Results: The ICF linking and a separate Rasch analysis of FIM™ restricted the analysis to the motor scales of FIM™ and SCIM. The Rasch analysis of these scales showed good metric properties. The co-calibration of FIM™ and SCIM motor scores was supported with good fit to the Rasch model. The operational range of SCIM is larger than for FIM™ motor scale.
Discussion: This study supports the advantage of using SCIM compared with FIM™ for assessing the functional independence of patients with SCI in rehabilitation.

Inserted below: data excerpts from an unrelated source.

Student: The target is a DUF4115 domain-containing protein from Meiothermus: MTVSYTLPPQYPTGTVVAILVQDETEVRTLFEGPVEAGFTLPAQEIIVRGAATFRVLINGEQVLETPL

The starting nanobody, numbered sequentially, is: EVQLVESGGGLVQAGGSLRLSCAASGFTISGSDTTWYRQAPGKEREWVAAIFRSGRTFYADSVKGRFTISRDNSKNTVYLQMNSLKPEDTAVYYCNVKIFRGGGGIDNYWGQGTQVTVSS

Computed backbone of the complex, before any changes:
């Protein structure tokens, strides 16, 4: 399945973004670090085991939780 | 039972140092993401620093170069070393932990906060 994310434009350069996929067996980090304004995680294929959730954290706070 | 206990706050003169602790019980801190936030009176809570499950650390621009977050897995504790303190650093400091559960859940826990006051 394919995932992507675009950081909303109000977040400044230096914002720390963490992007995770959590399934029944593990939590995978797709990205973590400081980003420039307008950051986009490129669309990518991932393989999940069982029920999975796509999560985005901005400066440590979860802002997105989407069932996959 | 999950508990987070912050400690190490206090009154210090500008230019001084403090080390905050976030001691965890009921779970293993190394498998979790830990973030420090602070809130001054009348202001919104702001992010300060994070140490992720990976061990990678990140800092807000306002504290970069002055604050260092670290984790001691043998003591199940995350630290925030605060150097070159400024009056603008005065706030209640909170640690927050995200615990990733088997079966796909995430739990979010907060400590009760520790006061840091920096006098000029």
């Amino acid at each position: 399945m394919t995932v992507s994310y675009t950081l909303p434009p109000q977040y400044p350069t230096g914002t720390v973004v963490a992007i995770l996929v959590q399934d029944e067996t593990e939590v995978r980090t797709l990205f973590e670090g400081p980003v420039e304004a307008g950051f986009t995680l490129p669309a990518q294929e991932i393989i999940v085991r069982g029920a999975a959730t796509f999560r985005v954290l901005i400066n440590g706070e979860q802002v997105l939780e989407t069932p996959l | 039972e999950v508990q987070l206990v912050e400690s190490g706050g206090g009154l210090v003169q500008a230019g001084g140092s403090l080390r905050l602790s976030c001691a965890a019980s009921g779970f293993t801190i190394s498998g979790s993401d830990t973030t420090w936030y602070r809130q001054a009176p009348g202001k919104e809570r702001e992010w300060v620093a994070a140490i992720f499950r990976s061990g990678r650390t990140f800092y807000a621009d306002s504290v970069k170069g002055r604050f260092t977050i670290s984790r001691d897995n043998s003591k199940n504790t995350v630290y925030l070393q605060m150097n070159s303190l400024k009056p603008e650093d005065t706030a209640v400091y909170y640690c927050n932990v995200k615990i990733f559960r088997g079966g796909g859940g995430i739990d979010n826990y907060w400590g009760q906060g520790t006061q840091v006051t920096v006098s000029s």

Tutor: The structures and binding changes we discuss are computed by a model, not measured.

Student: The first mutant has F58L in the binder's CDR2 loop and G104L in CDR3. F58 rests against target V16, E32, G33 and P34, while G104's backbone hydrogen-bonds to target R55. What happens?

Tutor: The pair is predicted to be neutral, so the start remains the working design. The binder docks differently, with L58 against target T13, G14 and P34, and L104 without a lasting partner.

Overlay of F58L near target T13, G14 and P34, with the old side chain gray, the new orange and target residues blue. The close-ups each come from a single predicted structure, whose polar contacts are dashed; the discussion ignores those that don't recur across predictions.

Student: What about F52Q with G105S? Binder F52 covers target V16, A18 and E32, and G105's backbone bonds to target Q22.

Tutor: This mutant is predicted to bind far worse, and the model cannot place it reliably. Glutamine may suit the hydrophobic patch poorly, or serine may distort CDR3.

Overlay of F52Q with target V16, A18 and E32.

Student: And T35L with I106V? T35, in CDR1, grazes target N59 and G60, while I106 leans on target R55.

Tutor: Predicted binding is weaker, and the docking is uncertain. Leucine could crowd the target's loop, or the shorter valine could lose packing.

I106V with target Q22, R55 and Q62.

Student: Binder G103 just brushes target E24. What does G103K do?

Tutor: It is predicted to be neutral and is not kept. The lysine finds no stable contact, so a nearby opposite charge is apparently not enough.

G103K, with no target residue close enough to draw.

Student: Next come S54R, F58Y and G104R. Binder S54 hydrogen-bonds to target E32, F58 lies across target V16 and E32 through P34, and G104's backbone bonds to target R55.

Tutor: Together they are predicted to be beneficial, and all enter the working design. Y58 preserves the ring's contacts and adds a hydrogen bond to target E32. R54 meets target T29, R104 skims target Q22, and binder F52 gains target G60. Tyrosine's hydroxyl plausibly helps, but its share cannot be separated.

In our study we compared two rehabilitation outcome assessment tools commonly used to measure functional independence in Spinal Cord Injury: the Functional Independence Measure (FIM™), a general tool, and the Spinal Cord Independence Measure (SCIM), a tool specifically developed for Spinal Cord Injury rehabilitation. We first compared the content of the two tools using the International Classification of Functioning Disability and Health (ICF). Then we tested their measurement properties and put them on a common measurement scale, which allows to directly compare scores of the two tools. The common measurement scale was obtained by mean of a so-called Rasch analysis. The results showed that the FIM™ motor items can be compared to the SCIM items from a content but also from a metric point of view. The study showed an advantage in using the SCIM compared to the FIM™ for assessing the functional independence of patients in Spinal Cord Injury rehabilitation.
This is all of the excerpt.